Saturday, November 27, 2010

Nothingness Is Everything And More

I would rather read than do anything else. Today was not great. Tomorrow will be not great. So why do I long so much for the weekend when I am most alone then? I love being alone; I hate it. It is a blessing and a curse all rolled up in one, only to be as simple as it is; not having anyone. As bleak as it sounds, as sad and malignant as it may be, I want this lack of presence to embrace me. I want to walk as a ghost through crowded halls and hellish homes. I can see it now: a gray blip on the radar of hundreds as they scurry around in search of knowledge. Just a faint outline walking nonchalant with both the worriers and the worrisome. I know this is not realistic. That is why I return to my dreams once again tonight. Goodnight.

Thursday, November 25, 2010

Amour

You are my beloved, my most trusted.
And every time you look my way you push me further from your day.
But truly, most desperately, I need you in a way that I could never say.
When you enter a room, the smile that loomed, fades away.
The more I think about you the more I cry. I fear I may need to die.
If I am every to catch your sparking eye. If I am to ever been in your life.
So say not that I need to stop this absurd business, because it's listless, my feeling for you, the Only person who can wipe the smile from my face when I see you.
You too may feel blue, but it is nothing compared to what I have experienced in my troubled days.
Where I may have lay in my bed and said, "Please take me away."
I need you to know, I still like the way you walk, the way you talk.
The way you say every little thing in the most peculiar way.
But this day is not the day to tell you because on this day, like the rest.
You are happy and I am sad.
I dare not reverse that.

Saturday, November 20, 2010

Sunny Delight!

Every time you get near me, you push me away.
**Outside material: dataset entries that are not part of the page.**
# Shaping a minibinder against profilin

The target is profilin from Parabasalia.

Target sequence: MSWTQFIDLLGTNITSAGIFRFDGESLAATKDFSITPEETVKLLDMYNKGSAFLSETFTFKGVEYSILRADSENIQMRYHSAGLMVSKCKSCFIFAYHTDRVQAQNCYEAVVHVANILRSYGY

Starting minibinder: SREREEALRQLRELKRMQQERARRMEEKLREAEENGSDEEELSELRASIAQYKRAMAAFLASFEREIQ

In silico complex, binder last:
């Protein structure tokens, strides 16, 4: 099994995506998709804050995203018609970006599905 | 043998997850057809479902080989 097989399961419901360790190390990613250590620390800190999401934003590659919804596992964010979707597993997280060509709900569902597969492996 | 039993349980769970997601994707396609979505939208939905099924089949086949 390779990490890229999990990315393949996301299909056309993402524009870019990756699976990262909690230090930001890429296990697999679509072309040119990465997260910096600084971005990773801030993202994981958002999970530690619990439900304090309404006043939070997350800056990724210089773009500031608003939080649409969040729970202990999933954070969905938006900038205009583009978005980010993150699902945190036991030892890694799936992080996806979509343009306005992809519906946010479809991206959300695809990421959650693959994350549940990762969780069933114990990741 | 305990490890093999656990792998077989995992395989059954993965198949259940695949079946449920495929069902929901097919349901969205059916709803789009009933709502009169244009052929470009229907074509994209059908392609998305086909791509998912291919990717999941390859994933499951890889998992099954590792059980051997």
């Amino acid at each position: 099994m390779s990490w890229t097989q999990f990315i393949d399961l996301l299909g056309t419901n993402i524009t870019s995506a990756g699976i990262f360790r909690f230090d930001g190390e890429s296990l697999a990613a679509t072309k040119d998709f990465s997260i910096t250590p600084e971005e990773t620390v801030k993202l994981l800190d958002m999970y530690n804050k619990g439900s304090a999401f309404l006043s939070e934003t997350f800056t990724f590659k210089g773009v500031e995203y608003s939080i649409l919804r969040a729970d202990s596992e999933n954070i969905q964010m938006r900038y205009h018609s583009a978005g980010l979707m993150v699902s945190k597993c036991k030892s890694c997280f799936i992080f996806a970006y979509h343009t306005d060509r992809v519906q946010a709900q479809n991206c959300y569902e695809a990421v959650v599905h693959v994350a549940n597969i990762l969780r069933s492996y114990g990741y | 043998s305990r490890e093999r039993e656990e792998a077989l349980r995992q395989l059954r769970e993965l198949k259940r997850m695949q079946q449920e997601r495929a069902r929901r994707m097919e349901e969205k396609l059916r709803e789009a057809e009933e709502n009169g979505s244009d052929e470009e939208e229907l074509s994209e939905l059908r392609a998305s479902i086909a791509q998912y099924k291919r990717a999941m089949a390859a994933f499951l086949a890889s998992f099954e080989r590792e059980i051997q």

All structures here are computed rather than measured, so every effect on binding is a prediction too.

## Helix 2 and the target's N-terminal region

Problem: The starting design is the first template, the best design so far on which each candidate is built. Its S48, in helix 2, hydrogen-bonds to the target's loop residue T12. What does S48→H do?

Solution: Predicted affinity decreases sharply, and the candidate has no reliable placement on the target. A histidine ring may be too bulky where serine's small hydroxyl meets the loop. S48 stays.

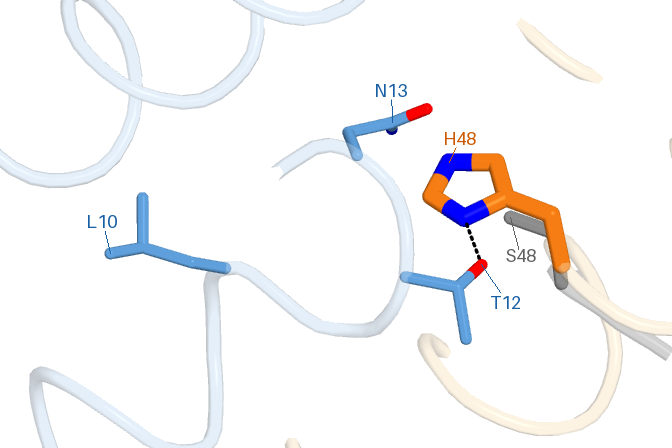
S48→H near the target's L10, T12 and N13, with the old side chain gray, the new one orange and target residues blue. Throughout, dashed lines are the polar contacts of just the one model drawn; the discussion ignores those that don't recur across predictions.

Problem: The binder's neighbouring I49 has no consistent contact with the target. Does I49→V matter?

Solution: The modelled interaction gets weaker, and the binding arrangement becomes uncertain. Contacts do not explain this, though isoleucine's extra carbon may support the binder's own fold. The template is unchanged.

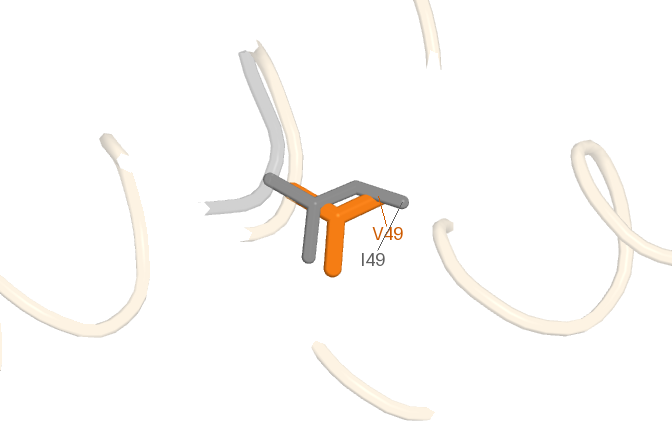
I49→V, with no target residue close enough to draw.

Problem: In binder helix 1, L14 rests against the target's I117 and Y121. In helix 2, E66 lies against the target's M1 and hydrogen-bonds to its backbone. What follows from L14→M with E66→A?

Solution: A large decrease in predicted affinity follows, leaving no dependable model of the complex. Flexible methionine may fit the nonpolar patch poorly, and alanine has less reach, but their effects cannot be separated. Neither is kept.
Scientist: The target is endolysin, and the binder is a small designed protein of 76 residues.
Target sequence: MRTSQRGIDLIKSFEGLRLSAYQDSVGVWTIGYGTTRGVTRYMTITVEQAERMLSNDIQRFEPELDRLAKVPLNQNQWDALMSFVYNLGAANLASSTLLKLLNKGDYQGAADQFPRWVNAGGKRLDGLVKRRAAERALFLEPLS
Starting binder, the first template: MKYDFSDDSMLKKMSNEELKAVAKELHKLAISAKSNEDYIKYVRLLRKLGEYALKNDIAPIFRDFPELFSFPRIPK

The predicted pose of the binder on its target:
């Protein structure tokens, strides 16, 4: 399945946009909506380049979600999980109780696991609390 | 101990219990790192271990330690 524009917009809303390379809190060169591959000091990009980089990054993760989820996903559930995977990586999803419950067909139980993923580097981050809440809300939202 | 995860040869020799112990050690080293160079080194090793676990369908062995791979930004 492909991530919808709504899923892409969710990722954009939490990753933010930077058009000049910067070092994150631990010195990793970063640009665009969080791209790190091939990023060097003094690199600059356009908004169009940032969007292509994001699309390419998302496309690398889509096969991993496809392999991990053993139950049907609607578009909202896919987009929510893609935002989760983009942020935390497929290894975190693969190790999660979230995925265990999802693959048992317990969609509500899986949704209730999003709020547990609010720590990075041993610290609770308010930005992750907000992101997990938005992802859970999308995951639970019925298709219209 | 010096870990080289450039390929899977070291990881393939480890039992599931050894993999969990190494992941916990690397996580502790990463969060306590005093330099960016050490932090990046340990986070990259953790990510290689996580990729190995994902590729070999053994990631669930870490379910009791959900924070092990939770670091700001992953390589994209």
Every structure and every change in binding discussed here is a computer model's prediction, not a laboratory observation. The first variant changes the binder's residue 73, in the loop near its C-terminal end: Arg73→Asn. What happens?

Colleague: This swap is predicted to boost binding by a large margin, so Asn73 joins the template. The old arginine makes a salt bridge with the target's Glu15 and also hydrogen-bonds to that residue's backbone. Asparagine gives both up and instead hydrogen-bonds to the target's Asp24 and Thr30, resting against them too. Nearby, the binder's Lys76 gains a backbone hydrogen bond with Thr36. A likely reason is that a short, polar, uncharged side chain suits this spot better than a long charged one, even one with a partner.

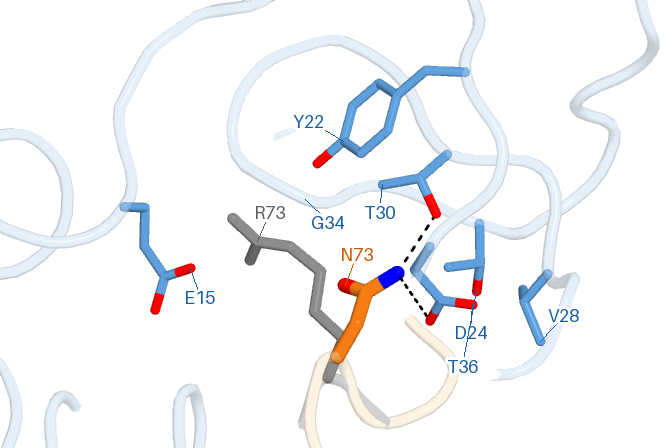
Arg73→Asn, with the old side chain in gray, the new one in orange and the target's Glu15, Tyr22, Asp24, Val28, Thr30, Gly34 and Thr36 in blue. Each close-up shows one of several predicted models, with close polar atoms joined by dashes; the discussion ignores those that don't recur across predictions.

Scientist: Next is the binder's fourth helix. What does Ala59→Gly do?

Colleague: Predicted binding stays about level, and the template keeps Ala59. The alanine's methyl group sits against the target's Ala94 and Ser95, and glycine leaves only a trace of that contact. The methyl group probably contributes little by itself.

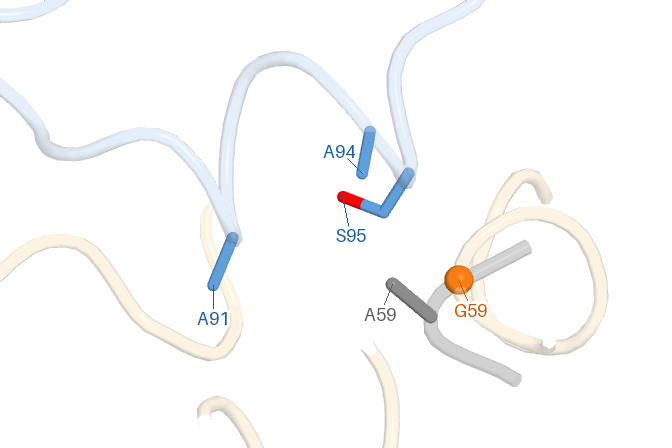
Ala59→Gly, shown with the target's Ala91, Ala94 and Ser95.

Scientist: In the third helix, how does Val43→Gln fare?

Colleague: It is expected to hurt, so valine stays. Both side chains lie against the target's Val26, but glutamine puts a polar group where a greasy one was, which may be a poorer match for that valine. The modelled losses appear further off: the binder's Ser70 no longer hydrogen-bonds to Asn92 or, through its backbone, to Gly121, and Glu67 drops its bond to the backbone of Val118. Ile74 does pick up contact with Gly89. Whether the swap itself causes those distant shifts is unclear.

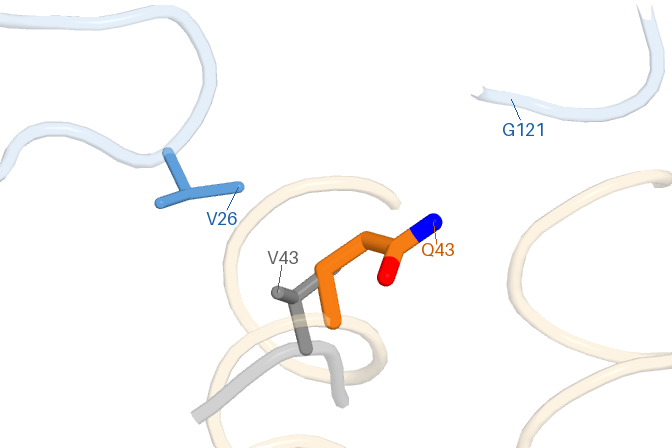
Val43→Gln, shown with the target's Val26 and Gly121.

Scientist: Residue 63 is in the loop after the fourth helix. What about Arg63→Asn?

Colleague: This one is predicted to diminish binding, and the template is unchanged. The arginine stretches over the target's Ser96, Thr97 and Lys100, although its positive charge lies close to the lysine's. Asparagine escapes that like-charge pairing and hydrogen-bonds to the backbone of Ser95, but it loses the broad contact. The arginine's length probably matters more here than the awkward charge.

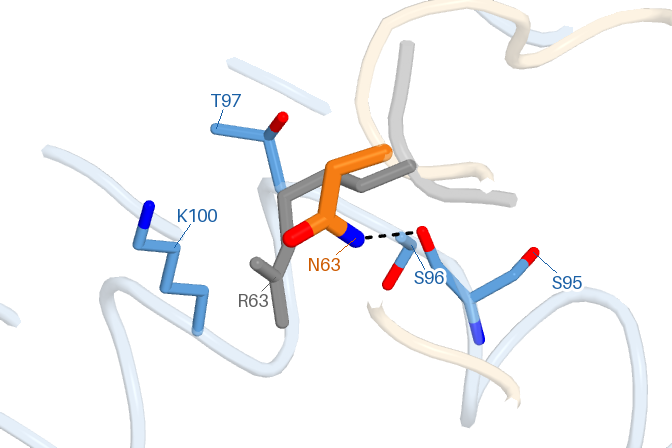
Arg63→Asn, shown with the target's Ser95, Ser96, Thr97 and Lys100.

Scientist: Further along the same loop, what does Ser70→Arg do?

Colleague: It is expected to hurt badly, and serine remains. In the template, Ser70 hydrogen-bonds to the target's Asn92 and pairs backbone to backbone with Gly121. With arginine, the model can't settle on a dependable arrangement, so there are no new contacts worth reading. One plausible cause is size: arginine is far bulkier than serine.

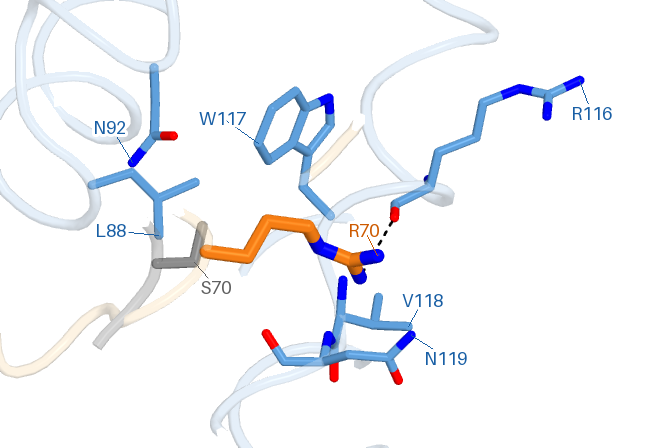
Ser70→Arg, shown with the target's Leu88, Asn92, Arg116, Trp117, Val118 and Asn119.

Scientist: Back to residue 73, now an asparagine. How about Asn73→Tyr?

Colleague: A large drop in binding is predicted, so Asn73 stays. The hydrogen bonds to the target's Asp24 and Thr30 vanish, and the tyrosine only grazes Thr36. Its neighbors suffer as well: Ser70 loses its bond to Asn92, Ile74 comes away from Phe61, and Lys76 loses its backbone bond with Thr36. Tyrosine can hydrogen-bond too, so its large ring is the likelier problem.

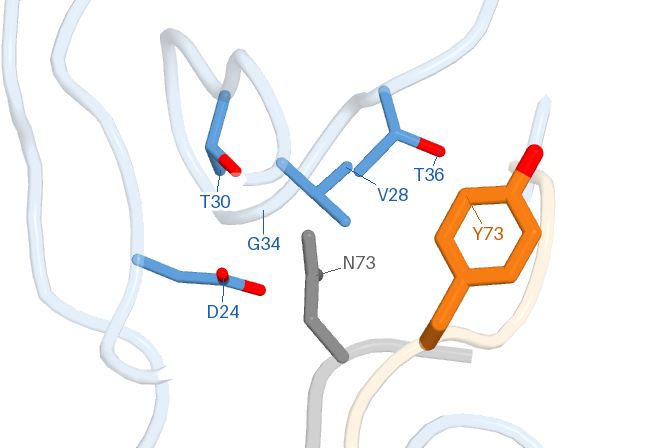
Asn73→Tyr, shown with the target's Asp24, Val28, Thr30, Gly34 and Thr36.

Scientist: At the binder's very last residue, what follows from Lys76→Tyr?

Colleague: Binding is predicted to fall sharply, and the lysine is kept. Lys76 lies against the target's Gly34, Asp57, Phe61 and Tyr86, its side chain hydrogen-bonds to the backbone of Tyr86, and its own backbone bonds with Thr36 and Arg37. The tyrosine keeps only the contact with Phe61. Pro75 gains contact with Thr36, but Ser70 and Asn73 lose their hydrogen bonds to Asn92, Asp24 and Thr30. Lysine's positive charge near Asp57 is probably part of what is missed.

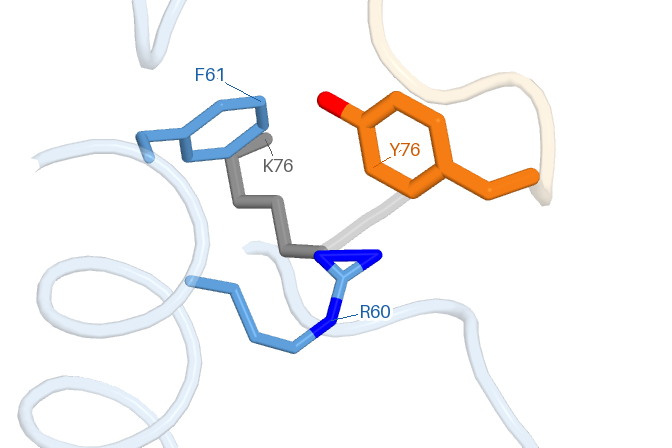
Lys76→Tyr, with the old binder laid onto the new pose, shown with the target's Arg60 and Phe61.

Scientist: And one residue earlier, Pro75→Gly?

I like you, but you are going to need to clarify on what is supposed to happen when, well, you know. And when, that too. See it's all a bunch of inconsistent, no that's not the right word. It's like when your frien

I'll leave it at that.

Predictability

Purely from an objective view, I look back on the the greater area that we inhabit and, to my surprise, I find that we seek the most complexity possible. How can someone so intricate and detailed in every way, shape, form, and fashion, discover the next person. Is it not a formidable task to discover oneself? Must we seek to interact with those who we encounter in a day to day setting? I think NOT! But we do. We are sometimes more interested in others that ourselves, or even vice-versa. How do we find this middle, because I am struggling, inverting from one to another. I'm finding it difficult to concentrate on the world and still find times to explore myself. I think, though I have never gone through this before, that I am at a point where self exploration is inexhaustible and better yet, designed to be explored now. Although I have these notions, it doesn't appear they are right. Stop pushing me to explore the world when for the last decade I have been accomplishing that very feat (with limited success). I just want a break, possibly long enough to determine what and who I am/ who I want to be. It's as simple as that. Change is coming. I can feel it.

Friday, November 12, 2010

Hall

Conform if you must. I refuse to follow the crowd. I only hope someone notices me for doing so. Not only notices me, admires my noble cause. I loath those who take it sitting down and complain of being wronged. Not I. As proactive as I can be, I will hold steadfast to my cause. As worthy as I seem, I am not as strong as you. I have waited over two years for this one moment, the brief seconds measured in steps, words, and breaths. You are more breath taking than I could have ever imagined, and yet, I know this will surmount to nothing. Unlike me, you have someone to hold you through these cold winter months. It saddens me though to think if this were not true, if you would truly wonder into my arms, because I doubt it. Our brier encounter is nothing compared to the years accumulated by others. I simply took in your beauty as you watched. I don't know what you know any more, but I'm sure you are just as scared as I am, not because we share common feelings, but because you don't and I still do. I feel pathetic holding on for all this time. I only wish you the best, and me not to get hurt.